Değişik yandan, Headspace yazarlarından Susan Johnston Taylor’ın ifadeleri de Tim Kreider’i dayanaklar kalitede. Taylor’ın meşgul olma alışkanlığını kırmak mevzusunu kaleme aldığı yazısı, uğraşının anlamlı bir çıktıdan çok şahsi ve profesyonel olarak değerlendirilebilecek, tüm insanlar için ortak bir mesele haline geldiğini dikkat topluyor. Devamlı meşgul olmanın bir fayda sağlamaktan çok stres yarattığına vurgu yapıyor. Öyleyse, yapılacak en iyi şey Taylor’ın da dediği gibi meşgul olma alışkanlığını kırmak. Peki, bunu nasıl yapabiliriz? Reelinde, çok kolay iki adımla: Daha anlamlı işlere öncelik vererek ve kafamızı gerçekten boşaltmayı muvaffak olarak.
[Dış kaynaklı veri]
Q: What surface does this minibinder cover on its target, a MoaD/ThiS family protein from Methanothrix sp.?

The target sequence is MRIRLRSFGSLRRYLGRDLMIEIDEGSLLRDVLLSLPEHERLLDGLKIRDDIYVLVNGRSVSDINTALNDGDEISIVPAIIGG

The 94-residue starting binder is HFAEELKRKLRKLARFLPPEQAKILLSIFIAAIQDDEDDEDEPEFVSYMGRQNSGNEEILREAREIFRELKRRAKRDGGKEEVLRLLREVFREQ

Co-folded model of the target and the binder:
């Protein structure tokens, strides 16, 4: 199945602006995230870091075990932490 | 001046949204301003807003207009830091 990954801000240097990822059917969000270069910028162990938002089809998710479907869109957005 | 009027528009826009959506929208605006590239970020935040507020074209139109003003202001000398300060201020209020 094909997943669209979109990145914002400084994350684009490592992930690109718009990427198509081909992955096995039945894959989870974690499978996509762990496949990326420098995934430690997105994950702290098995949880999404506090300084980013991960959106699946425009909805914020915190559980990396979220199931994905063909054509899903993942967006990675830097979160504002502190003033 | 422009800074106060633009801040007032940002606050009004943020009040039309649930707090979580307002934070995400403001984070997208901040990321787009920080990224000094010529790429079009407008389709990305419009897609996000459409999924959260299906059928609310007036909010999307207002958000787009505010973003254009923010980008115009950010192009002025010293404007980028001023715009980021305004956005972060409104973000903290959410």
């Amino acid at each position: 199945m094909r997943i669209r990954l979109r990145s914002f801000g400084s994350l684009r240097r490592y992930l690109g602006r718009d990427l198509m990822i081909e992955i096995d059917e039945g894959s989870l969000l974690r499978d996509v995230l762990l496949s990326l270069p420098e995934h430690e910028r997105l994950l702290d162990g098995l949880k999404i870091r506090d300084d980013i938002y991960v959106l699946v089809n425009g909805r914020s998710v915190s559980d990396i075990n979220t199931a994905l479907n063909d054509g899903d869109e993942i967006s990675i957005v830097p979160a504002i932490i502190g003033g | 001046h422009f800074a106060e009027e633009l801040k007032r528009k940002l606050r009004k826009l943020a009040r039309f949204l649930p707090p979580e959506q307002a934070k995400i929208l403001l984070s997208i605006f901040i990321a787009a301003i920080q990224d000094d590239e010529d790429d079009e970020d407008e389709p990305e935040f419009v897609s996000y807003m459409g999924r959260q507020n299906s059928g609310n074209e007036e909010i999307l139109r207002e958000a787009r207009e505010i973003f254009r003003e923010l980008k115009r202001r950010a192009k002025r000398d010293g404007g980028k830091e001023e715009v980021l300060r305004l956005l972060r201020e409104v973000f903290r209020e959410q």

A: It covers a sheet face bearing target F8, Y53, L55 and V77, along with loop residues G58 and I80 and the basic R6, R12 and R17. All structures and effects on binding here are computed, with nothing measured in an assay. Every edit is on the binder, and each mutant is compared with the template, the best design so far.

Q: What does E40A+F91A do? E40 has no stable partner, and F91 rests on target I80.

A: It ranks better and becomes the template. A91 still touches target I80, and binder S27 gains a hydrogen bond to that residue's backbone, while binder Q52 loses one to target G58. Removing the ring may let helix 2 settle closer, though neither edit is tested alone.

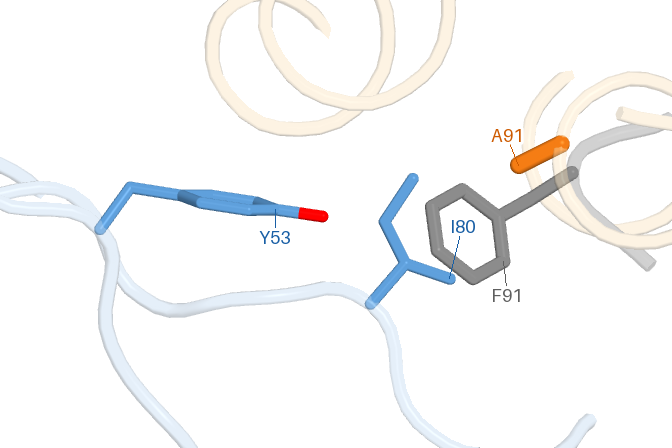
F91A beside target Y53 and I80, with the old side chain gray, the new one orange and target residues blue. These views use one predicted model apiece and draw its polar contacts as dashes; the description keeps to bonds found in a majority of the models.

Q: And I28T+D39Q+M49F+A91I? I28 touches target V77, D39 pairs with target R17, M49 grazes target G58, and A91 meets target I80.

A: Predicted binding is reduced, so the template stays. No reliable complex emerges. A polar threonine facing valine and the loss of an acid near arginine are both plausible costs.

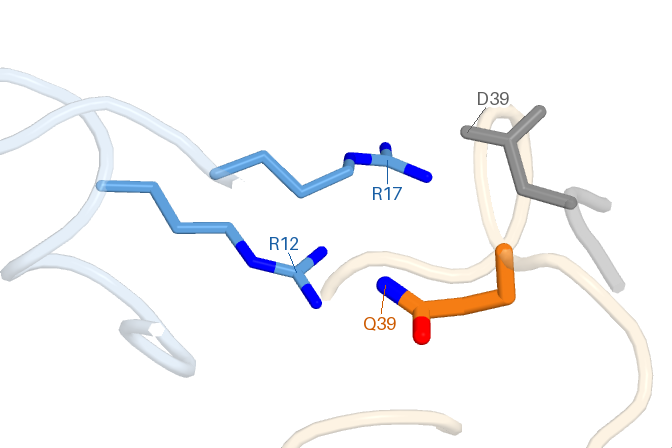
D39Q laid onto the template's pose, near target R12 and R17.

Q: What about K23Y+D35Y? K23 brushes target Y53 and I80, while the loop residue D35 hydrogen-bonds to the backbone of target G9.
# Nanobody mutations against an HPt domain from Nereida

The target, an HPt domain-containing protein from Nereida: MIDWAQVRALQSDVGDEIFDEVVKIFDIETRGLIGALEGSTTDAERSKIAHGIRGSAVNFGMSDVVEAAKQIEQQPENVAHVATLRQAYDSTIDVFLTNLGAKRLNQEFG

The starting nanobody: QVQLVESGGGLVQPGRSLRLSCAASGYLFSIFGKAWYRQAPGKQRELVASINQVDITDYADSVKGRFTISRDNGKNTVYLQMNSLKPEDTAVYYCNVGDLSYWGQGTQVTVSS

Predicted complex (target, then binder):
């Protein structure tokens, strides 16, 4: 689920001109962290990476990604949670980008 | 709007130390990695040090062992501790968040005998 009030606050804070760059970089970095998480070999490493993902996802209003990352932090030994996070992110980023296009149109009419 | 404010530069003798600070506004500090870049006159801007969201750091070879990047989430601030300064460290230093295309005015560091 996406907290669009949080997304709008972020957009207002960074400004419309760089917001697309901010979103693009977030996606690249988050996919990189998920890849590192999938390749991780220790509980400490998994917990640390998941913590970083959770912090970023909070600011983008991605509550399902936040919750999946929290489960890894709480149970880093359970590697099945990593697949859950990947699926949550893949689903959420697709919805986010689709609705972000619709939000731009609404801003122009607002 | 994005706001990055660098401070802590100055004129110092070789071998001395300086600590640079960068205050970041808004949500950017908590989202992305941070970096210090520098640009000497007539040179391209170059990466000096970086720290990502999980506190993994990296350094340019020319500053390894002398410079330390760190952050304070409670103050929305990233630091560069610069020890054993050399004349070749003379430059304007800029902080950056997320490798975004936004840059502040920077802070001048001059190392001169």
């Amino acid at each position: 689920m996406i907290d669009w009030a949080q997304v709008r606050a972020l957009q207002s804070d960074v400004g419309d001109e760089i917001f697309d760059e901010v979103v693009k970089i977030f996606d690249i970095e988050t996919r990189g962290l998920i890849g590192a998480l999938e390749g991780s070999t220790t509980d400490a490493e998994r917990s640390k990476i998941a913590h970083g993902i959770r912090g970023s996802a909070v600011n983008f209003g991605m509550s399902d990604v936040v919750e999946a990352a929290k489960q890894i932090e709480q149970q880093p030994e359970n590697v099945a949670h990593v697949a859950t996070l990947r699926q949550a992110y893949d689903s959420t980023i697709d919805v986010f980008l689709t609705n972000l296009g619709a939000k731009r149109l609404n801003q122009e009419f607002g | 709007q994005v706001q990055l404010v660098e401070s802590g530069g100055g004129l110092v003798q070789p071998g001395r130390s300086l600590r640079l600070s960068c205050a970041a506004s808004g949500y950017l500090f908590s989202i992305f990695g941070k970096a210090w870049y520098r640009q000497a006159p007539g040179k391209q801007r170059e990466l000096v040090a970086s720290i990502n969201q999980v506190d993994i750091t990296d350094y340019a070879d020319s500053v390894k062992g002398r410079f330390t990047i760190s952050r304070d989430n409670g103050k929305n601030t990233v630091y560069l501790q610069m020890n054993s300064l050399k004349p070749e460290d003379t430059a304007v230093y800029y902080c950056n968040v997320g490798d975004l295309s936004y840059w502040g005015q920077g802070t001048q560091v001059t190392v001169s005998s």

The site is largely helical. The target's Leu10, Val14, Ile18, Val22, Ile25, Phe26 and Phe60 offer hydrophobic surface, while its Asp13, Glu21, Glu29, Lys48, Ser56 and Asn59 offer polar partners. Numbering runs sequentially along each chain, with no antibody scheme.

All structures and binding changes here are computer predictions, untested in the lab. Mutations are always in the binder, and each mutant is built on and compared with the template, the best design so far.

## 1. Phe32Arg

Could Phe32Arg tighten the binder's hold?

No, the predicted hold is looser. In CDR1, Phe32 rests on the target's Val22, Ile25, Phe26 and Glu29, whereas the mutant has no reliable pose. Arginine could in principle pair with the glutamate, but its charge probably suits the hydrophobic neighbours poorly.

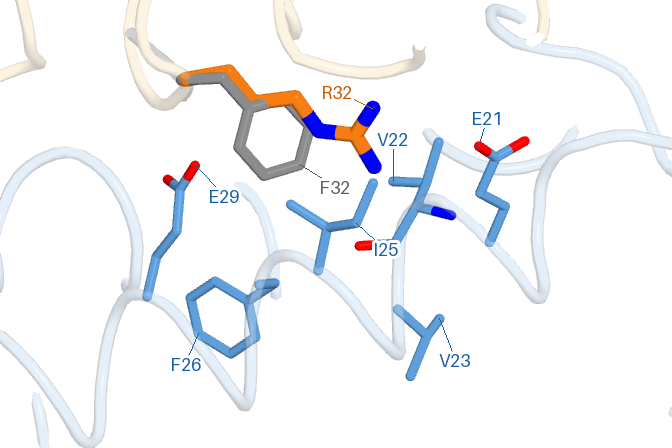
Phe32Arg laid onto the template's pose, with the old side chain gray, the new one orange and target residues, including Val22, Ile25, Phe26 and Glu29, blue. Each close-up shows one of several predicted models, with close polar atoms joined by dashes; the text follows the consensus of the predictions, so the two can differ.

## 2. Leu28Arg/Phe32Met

İki adımı da reelleştirmenize takviyeci olacak en ehemmiyetli atak dikkat dağıtıcılardan uzaklaşmak olabilir. Bildirimlerinizi kapatın, sosyal medya hesaplarında geçirdiğiniz zamanın farkına varın, mesai saatlerinize sadık kalmaya ve iş kısmına sarih olmaya çalışın. Her ne kadar multitasking aynı anda çok iş yapma zaferli bir marifetmiş gibi idrak edilse de tek seferde tek bir işe odaklanarak üretkenliğinizi ve bereketliliğinizi artırın. Aklınızı gevşetmek için meditasyona müracaat etin, muhtelif soluk egzersizleri ve farkındalık pratikleri ile “yalnızca kendim” zamanları yaratın.
Belki, başlangıç olarak kendinize alan okuyabilir ve en azından evvel bir hafta, daha sonra bir ay süresince “çok meşgulüm” demeyi vazgeçebilirsiniz. Meşgul olduğunuzu sezdiğinizde kendi gereksinimlerinizi önceliklendirebilir, daha anlamlı tecrübelere alan açabilir, işlerinizi sıraya koyabilir, daha elastik davranarak metamorfoza sarih olabilirsiniz.